Study material —

* * * *

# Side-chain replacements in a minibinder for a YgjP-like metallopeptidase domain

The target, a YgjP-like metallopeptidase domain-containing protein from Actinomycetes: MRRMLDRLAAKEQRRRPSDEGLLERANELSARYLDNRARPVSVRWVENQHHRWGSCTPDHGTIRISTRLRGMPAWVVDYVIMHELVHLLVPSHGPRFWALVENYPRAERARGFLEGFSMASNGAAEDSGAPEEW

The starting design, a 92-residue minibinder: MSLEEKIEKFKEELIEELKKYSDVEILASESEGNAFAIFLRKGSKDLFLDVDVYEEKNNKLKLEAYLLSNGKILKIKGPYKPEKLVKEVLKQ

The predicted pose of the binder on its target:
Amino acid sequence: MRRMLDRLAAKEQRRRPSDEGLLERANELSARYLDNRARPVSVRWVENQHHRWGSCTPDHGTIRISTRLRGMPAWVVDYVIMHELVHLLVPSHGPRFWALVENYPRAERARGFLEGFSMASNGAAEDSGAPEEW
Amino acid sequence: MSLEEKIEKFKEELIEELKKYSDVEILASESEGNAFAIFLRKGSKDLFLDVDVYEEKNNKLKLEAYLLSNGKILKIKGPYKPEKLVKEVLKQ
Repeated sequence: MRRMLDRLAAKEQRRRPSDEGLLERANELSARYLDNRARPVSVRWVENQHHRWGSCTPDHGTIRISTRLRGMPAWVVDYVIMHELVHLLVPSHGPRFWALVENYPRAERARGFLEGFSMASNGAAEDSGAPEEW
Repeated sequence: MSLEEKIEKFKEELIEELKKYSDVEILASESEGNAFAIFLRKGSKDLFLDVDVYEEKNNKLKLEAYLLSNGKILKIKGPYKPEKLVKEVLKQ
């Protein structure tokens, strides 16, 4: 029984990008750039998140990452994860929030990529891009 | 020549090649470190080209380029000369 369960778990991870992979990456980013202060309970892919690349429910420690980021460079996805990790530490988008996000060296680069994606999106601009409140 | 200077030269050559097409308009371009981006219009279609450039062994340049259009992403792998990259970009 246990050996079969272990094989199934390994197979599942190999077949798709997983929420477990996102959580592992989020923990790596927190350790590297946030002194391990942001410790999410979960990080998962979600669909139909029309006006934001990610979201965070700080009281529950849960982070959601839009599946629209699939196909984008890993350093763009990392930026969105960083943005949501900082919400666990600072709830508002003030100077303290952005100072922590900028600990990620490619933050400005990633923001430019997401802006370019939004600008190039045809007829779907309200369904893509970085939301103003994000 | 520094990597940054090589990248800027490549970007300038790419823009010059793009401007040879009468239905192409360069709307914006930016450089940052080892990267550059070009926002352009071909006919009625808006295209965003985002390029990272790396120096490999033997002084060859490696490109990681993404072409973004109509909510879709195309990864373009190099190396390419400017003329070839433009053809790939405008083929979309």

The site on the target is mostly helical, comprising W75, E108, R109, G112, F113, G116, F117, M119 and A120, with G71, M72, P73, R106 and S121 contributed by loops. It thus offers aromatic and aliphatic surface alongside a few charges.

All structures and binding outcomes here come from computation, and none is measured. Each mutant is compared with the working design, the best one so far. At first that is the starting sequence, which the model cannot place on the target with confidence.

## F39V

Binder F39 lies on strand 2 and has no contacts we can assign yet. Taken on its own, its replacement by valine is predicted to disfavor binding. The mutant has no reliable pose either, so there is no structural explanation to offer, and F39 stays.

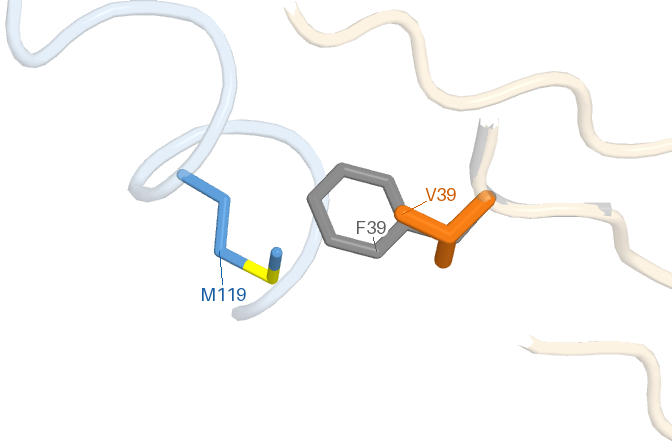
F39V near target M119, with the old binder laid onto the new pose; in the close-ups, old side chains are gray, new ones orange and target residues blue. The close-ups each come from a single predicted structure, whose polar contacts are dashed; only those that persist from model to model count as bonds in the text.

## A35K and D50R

* * * *

Required action —
The answer must be every line from the records above that contains the word "with", copied in full.

Answer —
The site on the target is mostly helical, comprising W75, E108, R109, G112, F113, G116, F117, M119 and A120, with G71, M72, P73, R106 and S121 contributed by loops. It thus offers aromatic and aliphatic surface alongside a few charges.
All structures and binding outcomes here come from computation, and none is measured. Each mutant is compared with the working design, the best one so far. At first that is the starting sequence, which the model cannot place on the target with confidence.
F39V near target M119, with the old binder laid onto the new pose; in the close-ups, old side chains are gray, new ones orange and target residues blue. The close-ups each come from a single predicted structure, whose polar contacts are dashed; only those that persist from model to model count as bonds in the text.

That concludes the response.